Molten salt reactors (MSRs) have gained worldwide interest in recent years due to their appealing safety and resource utilisation characteristics. These reactors have a unique feature, i.e. the presence of nuclear fuel in the form of a molten fluoride or chloride salt containing the fissile and fertile materials. The fuel salt also acts as the coolant, and this dual role results in a complex, highly coupled multiphysics system which poses a challenge in modelling and simulation of MSRs. This paper presents the development of a simulation model for the Molten Salt Fast Reactor (MSFR) to predict the behaviour of inert gas bubbles in the core and to quantify their impact on the reactivity.
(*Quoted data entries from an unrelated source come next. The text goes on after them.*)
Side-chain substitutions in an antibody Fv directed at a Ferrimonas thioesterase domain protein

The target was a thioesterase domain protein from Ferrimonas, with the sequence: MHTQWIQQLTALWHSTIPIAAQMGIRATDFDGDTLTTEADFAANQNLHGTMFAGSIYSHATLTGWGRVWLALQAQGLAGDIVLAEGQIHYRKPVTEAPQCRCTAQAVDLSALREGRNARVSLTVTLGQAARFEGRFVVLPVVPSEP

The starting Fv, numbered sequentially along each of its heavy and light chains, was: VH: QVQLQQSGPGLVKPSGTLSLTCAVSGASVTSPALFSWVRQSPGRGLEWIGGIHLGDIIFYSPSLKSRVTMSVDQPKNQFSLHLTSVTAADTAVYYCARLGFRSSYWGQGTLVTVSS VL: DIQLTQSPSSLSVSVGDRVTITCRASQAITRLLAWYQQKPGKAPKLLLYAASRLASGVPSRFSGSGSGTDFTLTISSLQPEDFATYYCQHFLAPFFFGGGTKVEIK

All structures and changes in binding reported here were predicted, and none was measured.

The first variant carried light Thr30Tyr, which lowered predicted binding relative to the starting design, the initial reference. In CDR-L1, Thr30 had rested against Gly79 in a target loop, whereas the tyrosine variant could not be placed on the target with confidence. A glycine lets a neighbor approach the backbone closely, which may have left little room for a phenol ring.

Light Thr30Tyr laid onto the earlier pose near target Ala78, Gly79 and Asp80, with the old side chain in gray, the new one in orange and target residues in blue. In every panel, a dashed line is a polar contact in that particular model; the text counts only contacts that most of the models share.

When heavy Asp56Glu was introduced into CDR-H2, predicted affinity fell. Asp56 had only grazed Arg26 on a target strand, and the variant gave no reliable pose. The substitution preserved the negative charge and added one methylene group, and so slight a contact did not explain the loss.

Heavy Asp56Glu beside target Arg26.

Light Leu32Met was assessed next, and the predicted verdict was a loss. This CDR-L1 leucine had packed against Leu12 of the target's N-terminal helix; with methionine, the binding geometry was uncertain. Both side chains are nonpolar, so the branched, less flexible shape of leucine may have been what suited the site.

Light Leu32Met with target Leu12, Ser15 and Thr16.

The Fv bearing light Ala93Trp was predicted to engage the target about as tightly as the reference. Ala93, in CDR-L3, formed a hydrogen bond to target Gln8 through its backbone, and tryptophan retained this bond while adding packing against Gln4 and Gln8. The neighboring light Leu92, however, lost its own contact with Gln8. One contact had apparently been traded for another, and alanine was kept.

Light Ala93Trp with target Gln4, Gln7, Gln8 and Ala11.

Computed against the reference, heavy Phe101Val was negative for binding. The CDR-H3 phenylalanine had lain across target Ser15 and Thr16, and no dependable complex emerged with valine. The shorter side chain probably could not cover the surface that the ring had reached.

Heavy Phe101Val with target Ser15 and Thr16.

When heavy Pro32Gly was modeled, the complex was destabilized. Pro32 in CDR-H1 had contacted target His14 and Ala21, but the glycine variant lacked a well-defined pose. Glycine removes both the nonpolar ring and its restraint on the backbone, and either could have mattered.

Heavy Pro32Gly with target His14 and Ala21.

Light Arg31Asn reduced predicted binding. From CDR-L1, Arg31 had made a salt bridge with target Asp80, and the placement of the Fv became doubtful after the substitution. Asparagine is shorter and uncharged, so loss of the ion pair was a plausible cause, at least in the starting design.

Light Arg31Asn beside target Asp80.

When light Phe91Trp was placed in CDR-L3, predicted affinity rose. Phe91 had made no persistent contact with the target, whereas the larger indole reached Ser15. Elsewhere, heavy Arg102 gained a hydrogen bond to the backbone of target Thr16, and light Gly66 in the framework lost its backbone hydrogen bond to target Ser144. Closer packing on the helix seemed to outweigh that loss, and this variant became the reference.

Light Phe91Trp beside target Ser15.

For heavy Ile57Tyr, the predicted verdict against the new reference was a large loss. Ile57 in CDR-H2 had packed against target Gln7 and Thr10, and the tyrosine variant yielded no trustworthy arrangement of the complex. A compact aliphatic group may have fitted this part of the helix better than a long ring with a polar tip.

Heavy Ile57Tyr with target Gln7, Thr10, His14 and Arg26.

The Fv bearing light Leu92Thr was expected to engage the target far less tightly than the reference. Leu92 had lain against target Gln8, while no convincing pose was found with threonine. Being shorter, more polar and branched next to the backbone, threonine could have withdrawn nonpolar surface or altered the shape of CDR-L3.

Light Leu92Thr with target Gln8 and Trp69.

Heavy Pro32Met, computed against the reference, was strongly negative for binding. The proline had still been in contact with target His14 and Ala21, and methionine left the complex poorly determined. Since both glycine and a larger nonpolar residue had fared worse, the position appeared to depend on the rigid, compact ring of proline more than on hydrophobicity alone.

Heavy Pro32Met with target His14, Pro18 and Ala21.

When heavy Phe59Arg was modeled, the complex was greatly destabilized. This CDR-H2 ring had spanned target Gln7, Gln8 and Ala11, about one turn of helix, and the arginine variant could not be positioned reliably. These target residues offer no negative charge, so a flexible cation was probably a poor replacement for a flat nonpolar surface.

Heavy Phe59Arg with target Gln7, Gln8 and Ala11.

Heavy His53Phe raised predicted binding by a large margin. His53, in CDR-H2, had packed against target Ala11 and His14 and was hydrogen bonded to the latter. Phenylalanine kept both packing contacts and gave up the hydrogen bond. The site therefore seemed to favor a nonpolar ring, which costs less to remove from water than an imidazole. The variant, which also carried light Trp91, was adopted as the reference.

Inert gas bubbles in MSFR have been modelled using a multiphysics approach coupling computational fluid dynamics for fluid flow and heat transfer with neutron diffusion equation for neutronics and a balance equation with diffusion and advection terms for taking into account the drift of the delayed neutron precursors. The two-phase flow has been modelled using a simplified Euler–Euler model for small volume fraction of the dispersed phase, i.e. for small bubble fraction, which combines the momentum and continuity equation of the liquid and gas phases and adds a gas-phase transport equation to track the void fraction. Simulations reveal that the bubble distribution in the core has a significant impact on reactivity resulting in a difference in the bubbling feedback coefficient compared to studies using a homogeneous distribution.